President Clinton reminded us the other day — we may be forgiven for having forgotten — that he has proposed a $22 billion plan to subsidize child care for families in which both parents go off to jobs. (Am I the only one who is still not used to government’s tossing billion-dollar bundles around like bricks of cheese at a relief center?) The money will also be used to meddle in the child-care industry and to bulk up programs such as Head Start, the biggest snake-oil scam since Dr. Feelgood’s Elixir.
The five-year program is of a piece with Clinton’s relentless efforts to nationalize other people’s children through new health-insurance schemes. We are not terribly far from the time when children will spend their days in government day-care centers and get their medical treatment there from government-employed doctors. And American parents will be ever grateful.
All that the Republicans can say in response is that the Clinton plan neglects children who have at least one parent at home. To them the GOP offers the usual: tax credits. But the Republican bill takes much of the Clinton plan under wing.
When will the bleating about the beleaguered family end? I don’t say this because the family isn’t beleaguered. On the contrary, I say it because the Republicans and Democrats are bunko artists whenever they claim to save the family. If they meant what they said, they’d have junked the gimmicks and removed the dead weight of the state from the backs of the American people.
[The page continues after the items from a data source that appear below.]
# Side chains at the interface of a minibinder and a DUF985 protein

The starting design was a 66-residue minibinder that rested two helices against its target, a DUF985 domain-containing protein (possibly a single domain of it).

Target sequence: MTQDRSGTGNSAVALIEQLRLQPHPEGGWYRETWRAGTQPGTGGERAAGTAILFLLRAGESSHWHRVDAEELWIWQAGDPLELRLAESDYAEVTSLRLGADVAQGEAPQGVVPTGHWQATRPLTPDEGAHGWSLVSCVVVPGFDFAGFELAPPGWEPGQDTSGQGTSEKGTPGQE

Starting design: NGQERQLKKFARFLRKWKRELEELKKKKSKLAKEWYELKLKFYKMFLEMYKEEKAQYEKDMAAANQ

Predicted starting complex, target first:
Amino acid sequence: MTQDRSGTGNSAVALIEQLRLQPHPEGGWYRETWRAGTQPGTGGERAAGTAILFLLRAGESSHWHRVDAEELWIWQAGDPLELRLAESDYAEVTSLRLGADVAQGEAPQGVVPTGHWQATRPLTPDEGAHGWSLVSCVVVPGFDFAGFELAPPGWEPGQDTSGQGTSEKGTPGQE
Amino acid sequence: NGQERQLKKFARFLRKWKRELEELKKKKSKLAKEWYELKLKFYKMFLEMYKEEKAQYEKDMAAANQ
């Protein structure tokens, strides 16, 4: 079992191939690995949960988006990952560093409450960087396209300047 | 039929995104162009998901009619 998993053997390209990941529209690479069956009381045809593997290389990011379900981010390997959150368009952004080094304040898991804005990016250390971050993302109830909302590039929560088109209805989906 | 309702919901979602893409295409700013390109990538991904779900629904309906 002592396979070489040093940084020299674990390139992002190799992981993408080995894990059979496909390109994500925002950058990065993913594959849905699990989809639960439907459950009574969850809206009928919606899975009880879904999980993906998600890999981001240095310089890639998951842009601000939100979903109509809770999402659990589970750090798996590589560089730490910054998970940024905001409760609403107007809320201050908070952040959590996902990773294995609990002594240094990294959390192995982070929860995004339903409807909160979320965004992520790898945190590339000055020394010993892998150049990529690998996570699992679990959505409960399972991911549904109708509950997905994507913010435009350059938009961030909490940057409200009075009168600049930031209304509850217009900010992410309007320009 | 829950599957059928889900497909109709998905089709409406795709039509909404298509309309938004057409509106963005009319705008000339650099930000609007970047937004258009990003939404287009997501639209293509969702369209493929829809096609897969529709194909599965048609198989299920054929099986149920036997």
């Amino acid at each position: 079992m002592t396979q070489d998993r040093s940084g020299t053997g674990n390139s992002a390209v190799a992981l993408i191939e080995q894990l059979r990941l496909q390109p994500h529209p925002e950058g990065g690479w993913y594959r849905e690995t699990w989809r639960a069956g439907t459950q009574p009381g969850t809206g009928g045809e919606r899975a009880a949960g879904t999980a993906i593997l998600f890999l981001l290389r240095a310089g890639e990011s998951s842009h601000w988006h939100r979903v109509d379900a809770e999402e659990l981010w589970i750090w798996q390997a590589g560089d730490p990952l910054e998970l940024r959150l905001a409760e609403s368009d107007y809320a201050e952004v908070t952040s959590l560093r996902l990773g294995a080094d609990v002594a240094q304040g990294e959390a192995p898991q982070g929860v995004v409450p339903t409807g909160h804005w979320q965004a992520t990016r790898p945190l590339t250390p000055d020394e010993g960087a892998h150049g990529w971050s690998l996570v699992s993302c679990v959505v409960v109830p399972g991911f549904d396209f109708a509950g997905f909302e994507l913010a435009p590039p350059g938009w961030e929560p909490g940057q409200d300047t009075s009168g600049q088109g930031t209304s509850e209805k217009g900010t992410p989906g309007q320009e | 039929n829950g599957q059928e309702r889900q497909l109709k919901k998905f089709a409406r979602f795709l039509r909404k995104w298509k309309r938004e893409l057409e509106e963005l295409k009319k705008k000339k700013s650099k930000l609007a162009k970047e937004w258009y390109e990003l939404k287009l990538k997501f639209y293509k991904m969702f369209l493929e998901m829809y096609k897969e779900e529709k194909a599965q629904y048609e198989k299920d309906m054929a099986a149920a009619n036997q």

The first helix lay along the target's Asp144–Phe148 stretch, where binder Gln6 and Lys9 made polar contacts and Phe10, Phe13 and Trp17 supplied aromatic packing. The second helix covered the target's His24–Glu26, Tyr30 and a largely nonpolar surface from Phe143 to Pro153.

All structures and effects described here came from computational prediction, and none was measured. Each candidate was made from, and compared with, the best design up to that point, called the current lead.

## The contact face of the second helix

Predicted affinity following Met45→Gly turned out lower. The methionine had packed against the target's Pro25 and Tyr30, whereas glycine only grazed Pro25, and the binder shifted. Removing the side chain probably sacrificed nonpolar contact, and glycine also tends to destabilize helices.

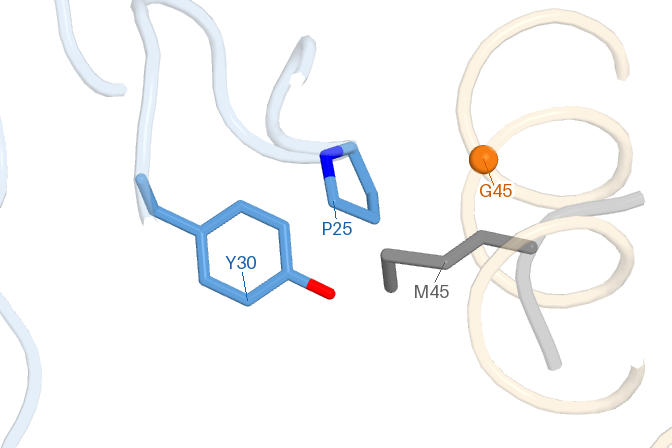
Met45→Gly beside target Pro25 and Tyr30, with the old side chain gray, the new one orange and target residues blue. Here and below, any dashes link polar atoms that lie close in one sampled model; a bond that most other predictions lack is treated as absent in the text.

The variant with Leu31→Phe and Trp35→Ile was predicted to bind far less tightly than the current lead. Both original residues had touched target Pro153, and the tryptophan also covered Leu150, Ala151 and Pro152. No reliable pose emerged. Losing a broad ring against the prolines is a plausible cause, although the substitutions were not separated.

Parents, like everyone else, suffer from onerous government. If the burden of federal, state, and local taxation were removed, they could more easily afford good child care or, better yet, the mothers who want to stay at home would be able to do so. The American people don’t need subsidies and tax credits, or Head Start and federally regulated child care. They need the freedom to keep what they earn. They need tax repeal.
But look at it from the politicians’ point of view. What kudos will they get if they simply let you keep your money as a matter of simple principle? It may occur to you that they should have done this long ago. You may end up resenting them for squandering your money. No politician wants that.
That’s why they prefer tax credits and subsidies. A tax credit is the politician’s way of saying: “Do precisely as I say and I will reward you.” If you please the Republicans and Democrats, you keep a few dollars more. Otherwise, off the money goes to the treasury.
And observe how easy it will be to use tax credits and subsidies to herd children into federally approved or operated child-care centers. All the regulators have to say is that you don’t get your subsidy or credit if your children attend renegade centers.
We need to rediscover two lost ideas: people should be free to keep what they earn, and parents are responsible for their own children. At least since 1913, when the permanent income tax was enacted, we have lived with the de facto idea that the government owns everything. If it wants to take more than 90 cents of the marginal dollar, it may do so. If it shows some mercy and drops the rate to 40 percent, be grateful, but don’t go thinking you’re entitled. Whatever you keep is purely by the grace of the U.S. Congress and the President.
To call that idea immoral and contrary to the founding principles of America is an understatement.
As for taking responsibility for one’s own children, this is an idea the President and First Lady Hillary Rodham Clinton abhor. “There is no such thing as other people’s children,” Mrs. Clinton likes to say. That’s why they wish to tax everyone for their schemes to transform other people’s children into national resources.
Enough already of this idea that reeks too strongly of every despotism the world has ever known.